▶ Problem description: Quote each line exactly, from the line that contains "F98L+T104H with target E53, S54, M55 and R58." down to the last line of the listing, and no other lines.

▶ Given data:
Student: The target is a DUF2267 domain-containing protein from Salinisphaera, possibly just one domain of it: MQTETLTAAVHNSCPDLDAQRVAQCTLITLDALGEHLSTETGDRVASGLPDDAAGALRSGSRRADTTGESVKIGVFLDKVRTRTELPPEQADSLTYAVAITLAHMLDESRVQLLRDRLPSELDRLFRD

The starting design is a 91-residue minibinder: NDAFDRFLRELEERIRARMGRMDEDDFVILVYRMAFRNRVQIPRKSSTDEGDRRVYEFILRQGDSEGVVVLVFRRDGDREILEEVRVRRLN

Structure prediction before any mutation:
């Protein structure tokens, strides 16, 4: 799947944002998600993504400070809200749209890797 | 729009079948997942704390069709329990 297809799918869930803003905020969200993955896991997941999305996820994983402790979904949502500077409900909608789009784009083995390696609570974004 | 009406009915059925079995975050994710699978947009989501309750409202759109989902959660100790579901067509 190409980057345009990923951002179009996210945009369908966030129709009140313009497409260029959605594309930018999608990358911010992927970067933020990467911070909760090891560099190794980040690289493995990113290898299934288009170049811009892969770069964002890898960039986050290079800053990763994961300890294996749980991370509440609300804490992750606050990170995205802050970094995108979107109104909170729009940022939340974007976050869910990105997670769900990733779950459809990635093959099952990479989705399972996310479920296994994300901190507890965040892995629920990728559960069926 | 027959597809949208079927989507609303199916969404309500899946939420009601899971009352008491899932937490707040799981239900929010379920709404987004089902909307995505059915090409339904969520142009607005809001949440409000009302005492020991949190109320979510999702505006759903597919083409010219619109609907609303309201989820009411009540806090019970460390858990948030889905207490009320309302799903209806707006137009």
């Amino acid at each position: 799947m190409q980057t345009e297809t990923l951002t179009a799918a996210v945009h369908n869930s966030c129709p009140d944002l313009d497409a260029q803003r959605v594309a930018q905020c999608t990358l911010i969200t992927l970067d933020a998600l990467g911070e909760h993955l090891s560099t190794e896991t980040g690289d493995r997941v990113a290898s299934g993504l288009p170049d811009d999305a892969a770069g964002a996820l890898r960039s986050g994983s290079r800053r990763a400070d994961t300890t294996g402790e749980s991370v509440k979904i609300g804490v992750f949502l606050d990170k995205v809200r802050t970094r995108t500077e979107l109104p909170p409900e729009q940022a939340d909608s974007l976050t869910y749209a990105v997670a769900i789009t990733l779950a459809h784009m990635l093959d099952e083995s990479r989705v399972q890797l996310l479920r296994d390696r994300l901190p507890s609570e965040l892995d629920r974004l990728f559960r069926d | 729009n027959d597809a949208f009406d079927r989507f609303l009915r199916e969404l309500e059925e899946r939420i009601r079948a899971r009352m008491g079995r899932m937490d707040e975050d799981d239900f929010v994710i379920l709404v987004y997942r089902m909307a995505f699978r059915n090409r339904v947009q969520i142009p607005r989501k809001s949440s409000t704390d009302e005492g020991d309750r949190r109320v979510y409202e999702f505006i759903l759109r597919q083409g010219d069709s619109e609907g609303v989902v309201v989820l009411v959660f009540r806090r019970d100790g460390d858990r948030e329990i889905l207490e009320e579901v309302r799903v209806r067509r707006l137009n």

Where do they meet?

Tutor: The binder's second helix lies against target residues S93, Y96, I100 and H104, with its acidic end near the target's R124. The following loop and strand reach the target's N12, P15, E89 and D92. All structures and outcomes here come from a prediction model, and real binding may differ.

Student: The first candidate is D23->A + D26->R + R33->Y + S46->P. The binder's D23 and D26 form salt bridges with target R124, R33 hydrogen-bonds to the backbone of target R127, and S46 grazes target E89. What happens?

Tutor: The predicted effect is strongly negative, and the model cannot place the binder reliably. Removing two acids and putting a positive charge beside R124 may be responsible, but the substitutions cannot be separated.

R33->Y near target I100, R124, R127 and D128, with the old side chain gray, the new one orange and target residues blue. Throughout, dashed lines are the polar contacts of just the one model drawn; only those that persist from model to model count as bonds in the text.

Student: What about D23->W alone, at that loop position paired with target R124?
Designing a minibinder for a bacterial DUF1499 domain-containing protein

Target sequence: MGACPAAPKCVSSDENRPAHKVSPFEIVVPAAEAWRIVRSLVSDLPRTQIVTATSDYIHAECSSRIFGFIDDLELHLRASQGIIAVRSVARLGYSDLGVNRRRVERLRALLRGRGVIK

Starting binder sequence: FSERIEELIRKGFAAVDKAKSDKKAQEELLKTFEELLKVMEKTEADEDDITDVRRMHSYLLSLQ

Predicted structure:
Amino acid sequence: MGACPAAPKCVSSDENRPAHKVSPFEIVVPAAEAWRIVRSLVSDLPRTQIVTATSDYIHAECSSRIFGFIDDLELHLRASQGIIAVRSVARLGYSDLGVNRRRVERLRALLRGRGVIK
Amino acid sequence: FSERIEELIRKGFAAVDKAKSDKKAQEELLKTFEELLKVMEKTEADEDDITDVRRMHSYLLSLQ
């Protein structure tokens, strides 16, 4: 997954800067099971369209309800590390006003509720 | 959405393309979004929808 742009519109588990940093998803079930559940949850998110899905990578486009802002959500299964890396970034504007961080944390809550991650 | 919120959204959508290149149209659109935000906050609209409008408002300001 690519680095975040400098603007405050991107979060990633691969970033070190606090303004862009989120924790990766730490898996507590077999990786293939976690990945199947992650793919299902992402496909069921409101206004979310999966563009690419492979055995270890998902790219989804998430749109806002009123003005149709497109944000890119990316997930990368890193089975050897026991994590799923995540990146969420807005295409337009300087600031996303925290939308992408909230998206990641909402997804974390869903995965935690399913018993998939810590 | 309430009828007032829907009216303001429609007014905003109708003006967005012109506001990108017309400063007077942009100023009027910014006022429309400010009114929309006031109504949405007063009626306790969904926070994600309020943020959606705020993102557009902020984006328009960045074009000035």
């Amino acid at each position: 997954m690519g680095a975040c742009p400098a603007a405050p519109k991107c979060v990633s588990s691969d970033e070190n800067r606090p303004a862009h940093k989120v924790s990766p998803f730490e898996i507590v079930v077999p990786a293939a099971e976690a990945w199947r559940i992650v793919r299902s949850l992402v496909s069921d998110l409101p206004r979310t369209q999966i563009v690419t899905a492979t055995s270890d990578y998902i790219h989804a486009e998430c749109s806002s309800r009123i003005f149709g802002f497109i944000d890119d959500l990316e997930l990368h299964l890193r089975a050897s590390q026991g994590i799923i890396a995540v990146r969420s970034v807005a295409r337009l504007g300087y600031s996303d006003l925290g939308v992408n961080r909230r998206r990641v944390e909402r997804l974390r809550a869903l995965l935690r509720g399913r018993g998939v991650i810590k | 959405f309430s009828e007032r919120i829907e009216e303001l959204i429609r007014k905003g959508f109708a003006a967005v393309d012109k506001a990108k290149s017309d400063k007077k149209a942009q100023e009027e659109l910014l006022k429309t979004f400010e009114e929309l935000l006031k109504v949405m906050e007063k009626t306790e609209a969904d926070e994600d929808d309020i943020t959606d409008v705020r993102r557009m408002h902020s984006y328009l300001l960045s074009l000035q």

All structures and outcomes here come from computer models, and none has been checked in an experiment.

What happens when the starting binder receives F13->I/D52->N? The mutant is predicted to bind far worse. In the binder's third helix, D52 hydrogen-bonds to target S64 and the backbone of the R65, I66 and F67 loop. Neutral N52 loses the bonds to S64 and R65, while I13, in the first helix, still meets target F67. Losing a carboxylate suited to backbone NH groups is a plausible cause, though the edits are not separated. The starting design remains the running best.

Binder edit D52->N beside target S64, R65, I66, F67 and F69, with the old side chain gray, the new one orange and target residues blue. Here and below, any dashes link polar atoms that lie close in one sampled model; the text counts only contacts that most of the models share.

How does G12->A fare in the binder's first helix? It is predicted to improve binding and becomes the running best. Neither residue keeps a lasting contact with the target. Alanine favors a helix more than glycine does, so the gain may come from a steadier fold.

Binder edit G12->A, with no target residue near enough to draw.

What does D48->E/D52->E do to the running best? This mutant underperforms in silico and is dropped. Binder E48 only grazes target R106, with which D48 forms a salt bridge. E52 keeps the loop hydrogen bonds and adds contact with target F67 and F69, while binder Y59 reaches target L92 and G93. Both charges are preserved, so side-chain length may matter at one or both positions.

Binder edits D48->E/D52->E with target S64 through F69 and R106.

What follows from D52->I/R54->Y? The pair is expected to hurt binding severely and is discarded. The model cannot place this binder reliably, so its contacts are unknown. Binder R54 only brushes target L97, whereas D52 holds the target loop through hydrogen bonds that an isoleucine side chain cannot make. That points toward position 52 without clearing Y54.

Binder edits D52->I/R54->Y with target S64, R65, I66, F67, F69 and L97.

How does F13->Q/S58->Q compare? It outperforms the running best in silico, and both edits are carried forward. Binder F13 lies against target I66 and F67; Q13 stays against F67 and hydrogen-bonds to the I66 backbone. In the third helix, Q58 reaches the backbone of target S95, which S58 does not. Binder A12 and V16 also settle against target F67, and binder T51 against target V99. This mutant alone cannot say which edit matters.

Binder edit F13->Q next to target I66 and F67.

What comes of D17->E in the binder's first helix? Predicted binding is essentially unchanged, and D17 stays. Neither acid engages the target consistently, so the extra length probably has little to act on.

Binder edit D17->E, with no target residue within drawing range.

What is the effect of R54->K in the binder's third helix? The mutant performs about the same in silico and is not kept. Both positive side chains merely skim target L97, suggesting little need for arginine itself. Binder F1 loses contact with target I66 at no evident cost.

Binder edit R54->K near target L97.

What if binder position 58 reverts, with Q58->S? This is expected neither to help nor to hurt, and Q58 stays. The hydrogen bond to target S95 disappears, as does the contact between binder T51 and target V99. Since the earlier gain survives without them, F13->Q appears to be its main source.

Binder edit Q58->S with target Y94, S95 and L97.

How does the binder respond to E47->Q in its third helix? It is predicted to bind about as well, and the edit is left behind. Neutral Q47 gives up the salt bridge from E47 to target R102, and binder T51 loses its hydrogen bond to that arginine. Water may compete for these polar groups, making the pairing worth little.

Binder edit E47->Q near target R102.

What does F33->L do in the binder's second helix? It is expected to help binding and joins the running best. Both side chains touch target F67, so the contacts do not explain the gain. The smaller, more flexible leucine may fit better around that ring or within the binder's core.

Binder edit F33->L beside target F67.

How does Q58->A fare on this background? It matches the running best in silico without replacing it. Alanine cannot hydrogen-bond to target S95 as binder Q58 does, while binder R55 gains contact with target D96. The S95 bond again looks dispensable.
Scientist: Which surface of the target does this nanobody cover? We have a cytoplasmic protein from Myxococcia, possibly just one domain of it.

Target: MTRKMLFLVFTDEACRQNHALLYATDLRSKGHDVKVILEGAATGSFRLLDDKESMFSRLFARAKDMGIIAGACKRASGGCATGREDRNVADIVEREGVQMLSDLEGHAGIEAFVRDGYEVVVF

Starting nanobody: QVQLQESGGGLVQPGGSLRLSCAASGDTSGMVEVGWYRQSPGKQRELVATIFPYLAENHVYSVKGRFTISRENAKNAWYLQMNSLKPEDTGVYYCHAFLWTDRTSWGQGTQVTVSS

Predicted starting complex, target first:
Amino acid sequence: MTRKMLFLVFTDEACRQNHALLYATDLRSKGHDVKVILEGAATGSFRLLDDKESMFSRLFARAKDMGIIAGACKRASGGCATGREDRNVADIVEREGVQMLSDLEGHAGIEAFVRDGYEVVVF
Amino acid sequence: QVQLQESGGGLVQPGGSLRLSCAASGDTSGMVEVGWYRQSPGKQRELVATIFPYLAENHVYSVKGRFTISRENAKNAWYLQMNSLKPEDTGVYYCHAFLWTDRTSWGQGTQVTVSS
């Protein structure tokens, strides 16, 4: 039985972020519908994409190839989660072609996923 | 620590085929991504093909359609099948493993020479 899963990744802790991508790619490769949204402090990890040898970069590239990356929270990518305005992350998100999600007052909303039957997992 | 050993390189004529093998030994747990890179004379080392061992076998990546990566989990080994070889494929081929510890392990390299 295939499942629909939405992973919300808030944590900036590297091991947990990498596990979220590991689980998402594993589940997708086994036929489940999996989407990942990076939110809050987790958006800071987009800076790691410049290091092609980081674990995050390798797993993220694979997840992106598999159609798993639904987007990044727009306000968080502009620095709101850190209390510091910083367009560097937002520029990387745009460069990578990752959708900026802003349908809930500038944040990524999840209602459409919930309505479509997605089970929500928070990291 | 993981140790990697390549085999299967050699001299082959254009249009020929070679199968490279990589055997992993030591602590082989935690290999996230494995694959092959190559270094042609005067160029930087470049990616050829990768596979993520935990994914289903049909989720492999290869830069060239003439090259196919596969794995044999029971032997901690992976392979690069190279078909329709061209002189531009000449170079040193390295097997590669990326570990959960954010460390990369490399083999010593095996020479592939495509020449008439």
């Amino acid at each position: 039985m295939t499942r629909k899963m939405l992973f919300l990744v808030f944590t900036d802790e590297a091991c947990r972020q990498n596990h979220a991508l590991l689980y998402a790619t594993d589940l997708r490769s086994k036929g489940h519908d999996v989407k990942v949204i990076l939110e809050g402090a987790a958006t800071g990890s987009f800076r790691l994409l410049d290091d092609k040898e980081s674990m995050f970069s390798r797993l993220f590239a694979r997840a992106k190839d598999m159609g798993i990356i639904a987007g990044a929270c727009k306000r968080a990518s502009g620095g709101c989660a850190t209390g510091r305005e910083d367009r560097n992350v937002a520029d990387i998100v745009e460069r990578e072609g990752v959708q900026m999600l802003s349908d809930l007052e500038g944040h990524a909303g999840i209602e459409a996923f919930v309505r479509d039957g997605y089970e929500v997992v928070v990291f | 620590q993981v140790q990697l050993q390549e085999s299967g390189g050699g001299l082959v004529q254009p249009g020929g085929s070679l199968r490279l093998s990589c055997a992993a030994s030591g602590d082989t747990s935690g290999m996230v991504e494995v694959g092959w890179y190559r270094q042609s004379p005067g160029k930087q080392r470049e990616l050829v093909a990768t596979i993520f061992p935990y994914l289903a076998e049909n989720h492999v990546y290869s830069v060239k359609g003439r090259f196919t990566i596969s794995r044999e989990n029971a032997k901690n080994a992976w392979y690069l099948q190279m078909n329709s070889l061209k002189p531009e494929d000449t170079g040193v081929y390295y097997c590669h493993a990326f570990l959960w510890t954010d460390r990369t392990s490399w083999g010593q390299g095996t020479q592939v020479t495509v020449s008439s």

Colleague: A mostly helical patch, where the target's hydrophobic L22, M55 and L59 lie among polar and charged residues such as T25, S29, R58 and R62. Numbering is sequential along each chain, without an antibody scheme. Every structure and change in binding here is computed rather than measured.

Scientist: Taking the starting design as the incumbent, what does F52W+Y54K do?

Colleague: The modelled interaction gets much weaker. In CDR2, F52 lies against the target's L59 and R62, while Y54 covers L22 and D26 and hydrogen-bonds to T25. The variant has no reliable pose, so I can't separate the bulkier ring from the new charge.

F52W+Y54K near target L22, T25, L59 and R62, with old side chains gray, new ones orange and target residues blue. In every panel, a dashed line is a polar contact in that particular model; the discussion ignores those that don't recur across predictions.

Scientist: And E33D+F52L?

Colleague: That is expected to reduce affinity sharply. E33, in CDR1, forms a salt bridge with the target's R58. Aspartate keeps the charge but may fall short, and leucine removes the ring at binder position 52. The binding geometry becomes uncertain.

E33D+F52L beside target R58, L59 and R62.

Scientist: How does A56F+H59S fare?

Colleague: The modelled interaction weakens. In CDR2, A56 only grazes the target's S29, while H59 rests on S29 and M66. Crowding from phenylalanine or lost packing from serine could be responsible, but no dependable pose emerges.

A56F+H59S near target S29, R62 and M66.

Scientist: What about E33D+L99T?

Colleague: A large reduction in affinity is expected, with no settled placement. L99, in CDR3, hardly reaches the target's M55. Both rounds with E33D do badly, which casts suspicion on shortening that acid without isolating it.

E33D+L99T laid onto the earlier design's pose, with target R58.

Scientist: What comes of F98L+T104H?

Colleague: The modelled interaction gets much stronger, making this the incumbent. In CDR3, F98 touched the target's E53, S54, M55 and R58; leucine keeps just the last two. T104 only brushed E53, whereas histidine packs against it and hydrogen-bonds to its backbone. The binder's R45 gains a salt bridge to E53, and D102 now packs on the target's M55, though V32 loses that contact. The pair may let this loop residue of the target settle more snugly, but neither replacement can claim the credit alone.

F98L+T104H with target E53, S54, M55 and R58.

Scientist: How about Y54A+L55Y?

▶ Exercise solution:
F98L+T104H with target E53, S54, M55 and R58.

Scientist: How about Y54A+L55Y?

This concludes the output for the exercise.